Mice are born with a cluster of cells in the brainstem that appears to coordinate the rhythms of breathing and vocalizations, a team reports in the journal Neuron.
If similar cells exist in human newborns, they could serve as an important building block for speech: the ability to produce one or many syllables between each breath. The cells also could explain why so many human languages are spoken at roughly the same tempo.
“This suggests that there is a hardwired network of neurons that is fundamental to speech,” says Dr. Kevin Yackle, the study’s senior author and a researcher at the University of California, San Francisco.
Scientists who study human speech have spent decades debating how much of our ability is innate and how much is learned. The research adds to the evidence that human speech relies — at least in part — on biological “building blocks” that are present from birth, says David Poeppel, a professor of psychology and neural science at New York University who was not involved in the study.
But “there is just a big difference between a mouse brain and a human brain,” Poeppel says.

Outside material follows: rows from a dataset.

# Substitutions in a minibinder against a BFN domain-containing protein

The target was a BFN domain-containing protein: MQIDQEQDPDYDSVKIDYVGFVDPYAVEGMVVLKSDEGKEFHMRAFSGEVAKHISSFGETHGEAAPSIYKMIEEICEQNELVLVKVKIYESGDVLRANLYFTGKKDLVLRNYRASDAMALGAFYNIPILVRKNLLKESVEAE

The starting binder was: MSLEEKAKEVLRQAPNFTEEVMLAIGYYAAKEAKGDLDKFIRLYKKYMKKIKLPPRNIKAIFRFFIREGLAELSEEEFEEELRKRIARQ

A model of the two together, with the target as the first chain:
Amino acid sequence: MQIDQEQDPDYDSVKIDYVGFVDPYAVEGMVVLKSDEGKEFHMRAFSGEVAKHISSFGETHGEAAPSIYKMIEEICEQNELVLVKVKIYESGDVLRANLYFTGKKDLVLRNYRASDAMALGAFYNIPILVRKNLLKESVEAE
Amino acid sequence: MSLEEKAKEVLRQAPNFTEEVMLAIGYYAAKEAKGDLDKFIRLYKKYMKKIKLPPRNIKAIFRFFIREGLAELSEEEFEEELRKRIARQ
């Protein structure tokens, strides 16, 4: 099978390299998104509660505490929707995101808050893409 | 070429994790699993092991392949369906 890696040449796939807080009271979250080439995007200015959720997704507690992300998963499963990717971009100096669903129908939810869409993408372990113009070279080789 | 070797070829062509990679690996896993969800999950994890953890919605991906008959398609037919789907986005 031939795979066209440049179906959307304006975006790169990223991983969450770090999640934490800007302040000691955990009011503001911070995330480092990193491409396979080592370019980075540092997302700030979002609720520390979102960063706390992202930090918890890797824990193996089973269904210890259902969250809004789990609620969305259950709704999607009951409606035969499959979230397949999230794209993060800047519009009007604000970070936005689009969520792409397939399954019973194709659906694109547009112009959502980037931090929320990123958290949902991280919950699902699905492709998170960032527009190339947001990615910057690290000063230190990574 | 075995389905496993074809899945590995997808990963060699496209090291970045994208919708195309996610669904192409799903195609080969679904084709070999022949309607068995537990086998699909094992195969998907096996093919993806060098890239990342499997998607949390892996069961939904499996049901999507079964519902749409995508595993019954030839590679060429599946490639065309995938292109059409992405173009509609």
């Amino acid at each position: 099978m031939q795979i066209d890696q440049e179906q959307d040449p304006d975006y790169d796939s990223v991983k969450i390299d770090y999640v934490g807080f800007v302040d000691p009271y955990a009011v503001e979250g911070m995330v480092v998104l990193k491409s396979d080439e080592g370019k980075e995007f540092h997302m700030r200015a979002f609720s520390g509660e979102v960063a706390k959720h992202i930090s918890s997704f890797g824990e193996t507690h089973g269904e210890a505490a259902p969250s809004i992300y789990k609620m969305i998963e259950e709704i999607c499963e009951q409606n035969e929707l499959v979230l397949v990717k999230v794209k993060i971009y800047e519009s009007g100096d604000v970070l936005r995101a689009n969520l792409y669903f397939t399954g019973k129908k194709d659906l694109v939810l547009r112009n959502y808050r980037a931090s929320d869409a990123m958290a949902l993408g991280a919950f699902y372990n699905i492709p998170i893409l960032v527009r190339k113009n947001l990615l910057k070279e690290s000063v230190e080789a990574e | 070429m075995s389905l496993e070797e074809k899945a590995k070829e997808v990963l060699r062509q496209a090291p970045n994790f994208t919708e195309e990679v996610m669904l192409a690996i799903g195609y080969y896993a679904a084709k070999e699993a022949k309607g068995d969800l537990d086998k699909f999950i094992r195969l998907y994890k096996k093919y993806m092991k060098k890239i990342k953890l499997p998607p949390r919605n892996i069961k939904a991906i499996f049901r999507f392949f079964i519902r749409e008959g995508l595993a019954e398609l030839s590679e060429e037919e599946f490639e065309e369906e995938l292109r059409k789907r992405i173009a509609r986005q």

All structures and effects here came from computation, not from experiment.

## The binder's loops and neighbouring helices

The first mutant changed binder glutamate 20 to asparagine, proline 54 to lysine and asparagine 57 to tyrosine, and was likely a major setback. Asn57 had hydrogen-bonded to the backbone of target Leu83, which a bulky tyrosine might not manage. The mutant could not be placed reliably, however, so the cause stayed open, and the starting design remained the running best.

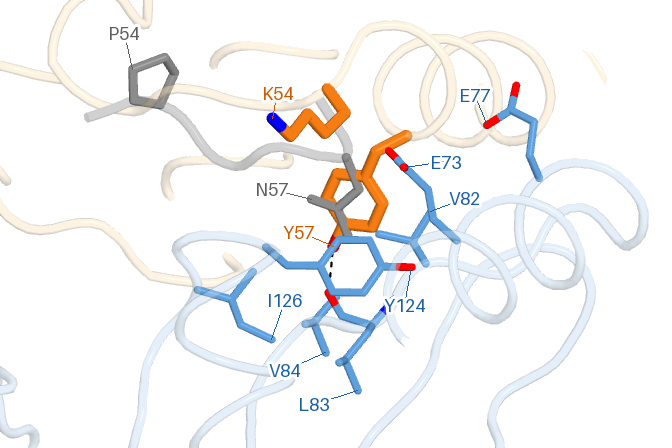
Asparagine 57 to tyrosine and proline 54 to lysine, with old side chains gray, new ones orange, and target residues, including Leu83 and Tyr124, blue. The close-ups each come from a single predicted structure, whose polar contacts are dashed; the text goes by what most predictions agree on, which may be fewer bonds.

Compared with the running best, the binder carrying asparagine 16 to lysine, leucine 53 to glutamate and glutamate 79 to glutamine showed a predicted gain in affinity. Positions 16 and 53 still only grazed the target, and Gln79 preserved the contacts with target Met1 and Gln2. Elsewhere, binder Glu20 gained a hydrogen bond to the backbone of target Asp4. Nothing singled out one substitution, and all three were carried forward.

So the human version of this building block may not look the same.
The study emerged from research on the ultrasonic distress calls that a newborn mouse makes when it is separated from its mother.
“We call it cries because the ultimate purpose is to have the mom find them and take them back to the nest,” Yackle says.
Analysis of the cries showed that they had similarities to the production of syllables in human speech.
“We saw that within a single breath there could be multiple cries, and when these occurred, they were recurring in a rhythm.” Yackle says. “So then the question was, can we find the origin of this cry rhythm?”
The team began tracing the numerous signals that control the muscles involved in producing the cries. Then they began looking for places in the brain where there was an overlap between cells involved in vocalizing and cells involved in breathing.
“There really is only one area in the brainstem that has an overlap,” Yackle says. “And so this is what really [brought] our attention to this node or cluster of cells.”
To make sure they’d found the right cluster, the team removed these cells from some newborn mice. The animals continued to breathe normally. But they stopped producing cries, or made cries that had no rhythm.
In other mice, the team tried electrically stimulating the cluster of cells. The animals immediately began producing rhythmic cries.
Yackle suspects that a similar cluster of cells exists in humans. That would explain why we are able to cry from birth, and why even our earliest cries are coordinated with breathing and contain the rhythm of adult speech.
The presence of cells that act as a sort of metronome for human speech would explain why “people say about three to six syllables per second, no matter what language you’re speaking,” Poeppel says.
The cells also could also provide some of the linguistic “LEGO blocks” we use to construct words and sentences, Poeppel says.
“Our words come out as a string of sound,” he says. “But you have to break it up into little parts.” The study may show how one of those parts — rhythmic syllables — is generated.
If that’s the case, fluent speech would still require people to learn how to adjust or override the innate systems that control both breathing and the production of sounds, Poeppel says.
“You can inhale deeply and then say just ‘bah,'” he says. “So that’s one syllable in one breath. But you can also inhale and go ‘bah, bah, bah, bah, bah, bah, bah, bah, bah.'”
And, of course, speech also involves many other brain circuits and networks that are far more complicated, Poeppel says. These allow us to do things like adjust our inflection, access a huge vocabulary, and, ultimately, transform ideas into a stream of sounds that can be decoded by another human brain.